Shwarma: Spawn From Hell — A Mad Scientist creates a burritoed she-monster who goes on a rampage only to be taken down by the Sperminator. Very weird. But very at home in the Midnight Shorts program. There were apparently two versions of the film. We were treated to the R-rated version which featured simulated sandwich wrap sex. Is the film good? Is it bad? Eh. It’s a WTF film, for sure. Prior to seeing this at the 2007 festival, my wife and I ran into the filmmaker (DeWayne Austin) at one of the parties. He turned out to be a really nice guy. But when we saw the film at the festival neither of us liked it all. It was downright bad. I’ve watched it a few times since that festival. It’s not great. It’s not my favorite. But, it’s not awful. It’s not trying to be something it isn’t. It’s just one of those films best seen late, after a few beers, and with a crowd of people. Besides, it’s just over 9-minutes long. If you don’t care for it, something else will be starting soon.
BITCH — With this short film, I was able to have my first experience with “festival buzz.” It was one of the films that was on my radar before the festival began. But as the festival continued, it seemed liked you were hearing more and more people talking about it. Lots of people asking if you’d seen BITCH yet? There is something truly electric about that kind of organic buzz.

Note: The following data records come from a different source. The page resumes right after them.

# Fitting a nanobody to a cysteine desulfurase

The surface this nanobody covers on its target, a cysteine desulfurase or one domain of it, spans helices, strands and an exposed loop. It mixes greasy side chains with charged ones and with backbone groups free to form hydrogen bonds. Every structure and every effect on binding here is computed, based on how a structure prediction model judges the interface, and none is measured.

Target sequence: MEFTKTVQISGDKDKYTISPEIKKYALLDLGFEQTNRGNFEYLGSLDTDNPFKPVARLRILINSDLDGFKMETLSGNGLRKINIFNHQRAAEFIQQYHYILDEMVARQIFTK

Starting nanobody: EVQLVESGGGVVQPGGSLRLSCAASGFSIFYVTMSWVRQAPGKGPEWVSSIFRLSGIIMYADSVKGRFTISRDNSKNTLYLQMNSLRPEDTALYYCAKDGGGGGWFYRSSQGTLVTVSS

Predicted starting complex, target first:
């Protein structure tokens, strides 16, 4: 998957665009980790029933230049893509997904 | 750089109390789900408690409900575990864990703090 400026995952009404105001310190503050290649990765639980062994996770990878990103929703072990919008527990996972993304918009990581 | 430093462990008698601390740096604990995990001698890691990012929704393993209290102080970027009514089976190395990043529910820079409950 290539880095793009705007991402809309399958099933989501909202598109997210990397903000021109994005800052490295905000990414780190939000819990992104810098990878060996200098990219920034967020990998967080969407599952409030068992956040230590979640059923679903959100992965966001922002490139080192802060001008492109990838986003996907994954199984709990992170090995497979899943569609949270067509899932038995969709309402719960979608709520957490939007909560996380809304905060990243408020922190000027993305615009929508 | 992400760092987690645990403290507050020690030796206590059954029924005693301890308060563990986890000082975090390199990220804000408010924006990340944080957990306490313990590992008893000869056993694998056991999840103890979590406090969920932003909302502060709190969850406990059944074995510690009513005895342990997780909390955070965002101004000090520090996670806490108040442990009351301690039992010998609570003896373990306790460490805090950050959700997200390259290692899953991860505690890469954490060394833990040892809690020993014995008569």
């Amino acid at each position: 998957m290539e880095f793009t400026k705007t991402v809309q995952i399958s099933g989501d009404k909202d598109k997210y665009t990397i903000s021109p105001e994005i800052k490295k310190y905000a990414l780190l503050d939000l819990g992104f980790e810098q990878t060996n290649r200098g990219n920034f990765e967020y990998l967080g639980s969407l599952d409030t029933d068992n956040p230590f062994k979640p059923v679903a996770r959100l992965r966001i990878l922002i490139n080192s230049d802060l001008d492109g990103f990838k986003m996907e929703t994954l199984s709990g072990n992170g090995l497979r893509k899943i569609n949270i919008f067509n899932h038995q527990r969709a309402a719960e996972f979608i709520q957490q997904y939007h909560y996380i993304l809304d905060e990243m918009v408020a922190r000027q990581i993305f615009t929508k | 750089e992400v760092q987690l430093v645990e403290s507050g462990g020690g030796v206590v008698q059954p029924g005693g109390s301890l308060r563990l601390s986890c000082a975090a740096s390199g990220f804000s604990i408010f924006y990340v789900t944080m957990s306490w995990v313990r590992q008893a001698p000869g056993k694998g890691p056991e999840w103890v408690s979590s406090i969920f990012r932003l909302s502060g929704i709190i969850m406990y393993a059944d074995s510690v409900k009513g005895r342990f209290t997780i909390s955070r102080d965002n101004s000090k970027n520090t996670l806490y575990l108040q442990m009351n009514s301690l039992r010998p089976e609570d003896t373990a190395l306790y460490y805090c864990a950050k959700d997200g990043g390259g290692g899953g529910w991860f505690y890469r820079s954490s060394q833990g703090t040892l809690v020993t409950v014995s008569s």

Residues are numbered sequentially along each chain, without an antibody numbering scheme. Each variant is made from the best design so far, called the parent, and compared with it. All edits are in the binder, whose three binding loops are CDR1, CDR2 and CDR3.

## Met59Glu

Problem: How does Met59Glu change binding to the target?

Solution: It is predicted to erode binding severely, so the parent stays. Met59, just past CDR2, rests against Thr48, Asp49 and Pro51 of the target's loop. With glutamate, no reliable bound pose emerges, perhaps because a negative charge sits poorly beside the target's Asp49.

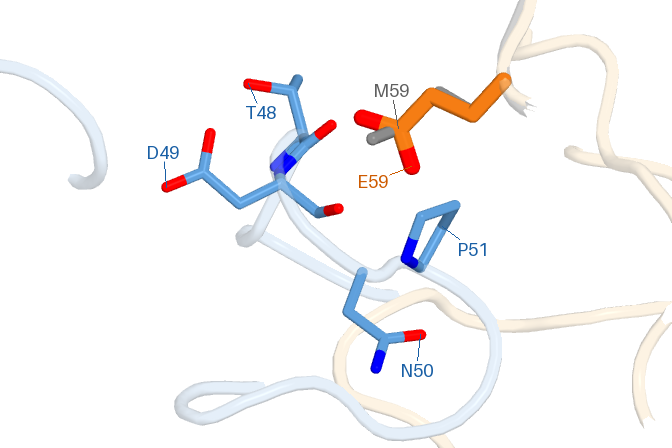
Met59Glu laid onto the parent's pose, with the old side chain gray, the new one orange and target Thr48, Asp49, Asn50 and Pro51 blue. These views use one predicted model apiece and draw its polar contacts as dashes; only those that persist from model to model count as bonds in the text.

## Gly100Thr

It helps when the film lives up to the hype. It’s also great when a film ends with a theatre full of whooping and hollering. It was one of my favorites from the 2007 festival and is just as brilliant now.
Directed by Lilah Vandenburgh, the short film won the Best Student Film award at deadCENTER. Expertly edited and shot in b&w, the short centers on a girl, “Bitch,” who battles against all things inane in search of love. I LOVE, LOVE, LOVE this film.

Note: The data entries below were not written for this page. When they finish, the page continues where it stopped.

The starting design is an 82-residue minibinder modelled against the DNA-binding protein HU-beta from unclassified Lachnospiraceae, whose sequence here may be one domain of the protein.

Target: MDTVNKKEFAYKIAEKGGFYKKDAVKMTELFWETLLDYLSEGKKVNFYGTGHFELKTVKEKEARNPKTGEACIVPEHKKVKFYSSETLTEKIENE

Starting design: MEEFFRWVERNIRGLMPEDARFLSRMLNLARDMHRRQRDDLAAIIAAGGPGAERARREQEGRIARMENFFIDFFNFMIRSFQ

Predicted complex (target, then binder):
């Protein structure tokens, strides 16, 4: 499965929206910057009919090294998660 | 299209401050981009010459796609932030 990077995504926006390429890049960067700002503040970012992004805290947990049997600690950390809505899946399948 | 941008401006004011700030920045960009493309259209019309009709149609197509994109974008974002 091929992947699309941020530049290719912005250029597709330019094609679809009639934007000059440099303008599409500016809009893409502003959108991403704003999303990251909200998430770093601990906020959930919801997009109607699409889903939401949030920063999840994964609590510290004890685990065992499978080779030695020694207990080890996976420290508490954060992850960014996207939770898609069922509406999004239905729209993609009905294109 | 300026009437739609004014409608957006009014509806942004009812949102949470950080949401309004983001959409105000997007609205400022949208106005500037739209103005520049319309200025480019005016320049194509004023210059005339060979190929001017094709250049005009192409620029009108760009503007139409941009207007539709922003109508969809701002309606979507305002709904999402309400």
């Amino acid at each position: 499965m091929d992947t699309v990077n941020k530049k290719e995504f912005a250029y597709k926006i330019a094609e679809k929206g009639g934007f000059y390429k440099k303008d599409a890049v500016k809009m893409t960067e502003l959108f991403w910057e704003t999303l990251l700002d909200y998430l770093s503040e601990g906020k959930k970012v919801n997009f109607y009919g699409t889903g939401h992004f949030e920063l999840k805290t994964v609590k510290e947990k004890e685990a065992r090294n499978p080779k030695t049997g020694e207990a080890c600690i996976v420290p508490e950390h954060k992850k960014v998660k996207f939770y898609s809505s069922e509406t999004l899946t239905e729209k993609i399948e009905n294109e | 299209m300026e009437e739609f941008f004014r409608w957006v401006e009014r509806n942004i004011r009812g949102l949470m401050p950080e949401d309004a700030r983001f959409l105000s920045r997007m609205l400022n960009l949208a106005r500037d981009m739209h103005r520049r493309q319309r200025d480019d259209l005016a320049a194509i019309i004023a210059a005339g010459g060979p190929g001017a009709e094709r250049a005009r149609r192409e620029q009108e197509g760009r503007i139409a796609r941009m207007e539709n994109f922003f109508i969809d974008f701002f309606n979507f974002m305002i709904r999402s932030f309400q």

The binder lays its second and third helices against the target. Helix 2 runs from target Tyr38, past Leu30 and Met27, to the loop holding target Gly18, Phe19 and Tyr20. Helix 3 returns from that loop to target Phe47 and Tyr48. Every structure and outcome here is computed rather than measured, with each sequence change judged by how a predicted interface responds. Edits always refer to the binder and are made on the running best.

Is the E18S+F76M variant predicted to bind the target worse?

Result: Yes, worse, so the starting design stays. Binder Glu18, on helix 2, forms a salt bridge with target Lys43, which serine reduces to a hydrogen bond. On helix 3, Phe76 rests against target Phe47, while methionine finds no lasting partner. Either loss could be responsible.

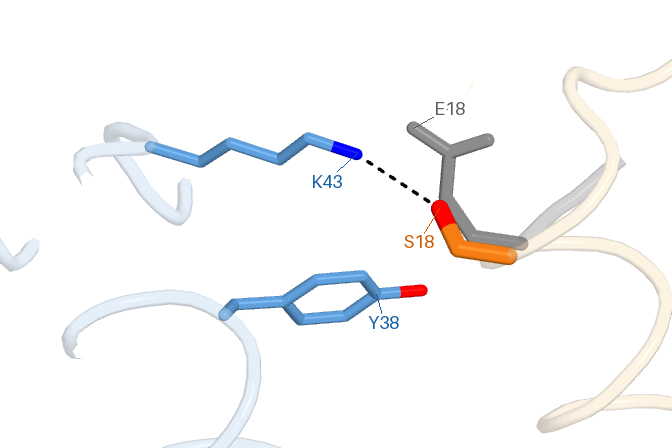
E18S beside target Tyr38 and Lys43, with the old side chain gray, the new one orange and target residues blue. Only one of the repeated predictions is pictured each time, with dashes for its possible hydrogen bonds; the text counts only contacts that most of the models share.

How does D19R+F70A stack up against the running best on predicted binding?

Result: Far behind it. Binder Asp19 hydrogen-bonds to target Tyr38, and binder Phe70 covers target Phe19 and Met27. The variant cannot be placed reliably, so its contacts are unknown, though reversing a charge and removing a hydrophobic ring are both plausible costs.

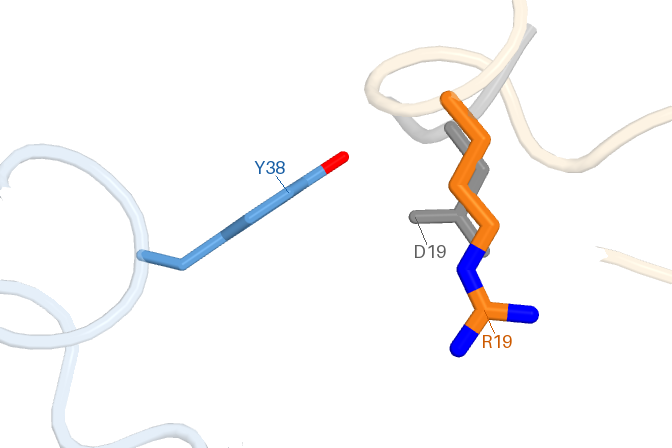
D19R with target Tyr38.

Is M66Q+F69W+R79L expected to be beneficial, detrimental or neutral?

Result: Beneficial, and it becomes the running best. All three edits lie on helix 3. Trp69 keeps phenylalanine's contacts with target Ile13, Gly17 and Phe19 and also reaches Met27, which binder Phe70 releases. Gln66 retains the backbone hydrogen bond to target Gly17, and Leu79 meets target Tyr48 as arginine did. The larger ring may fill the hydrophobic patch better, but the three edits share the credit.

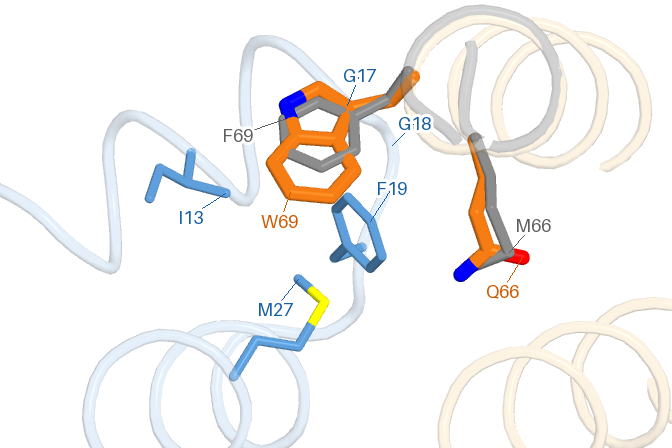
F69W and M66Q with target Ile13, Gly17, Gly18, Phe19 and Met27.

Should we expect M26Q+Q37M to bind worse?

This 16-minute short film is available online.
Man With a Moustache — Earnest Pettie, the writer behind 2006′s Secession, along with director Matt Leach delivered another short film comedy for the 2007 festival. Because moustaches are always creepy and nearly as hilarious, they make for a perfect short subject. Shot in Tulsa, Pettie and Leach’s film was well received at the festival. Needless to say, the perpetual absurdity of moustaches allow this short film to live on. Of course, it also means that 89.7% of all comedic short films will contain a dude with a moustache.
This 15-minute short film is available on Vimeo.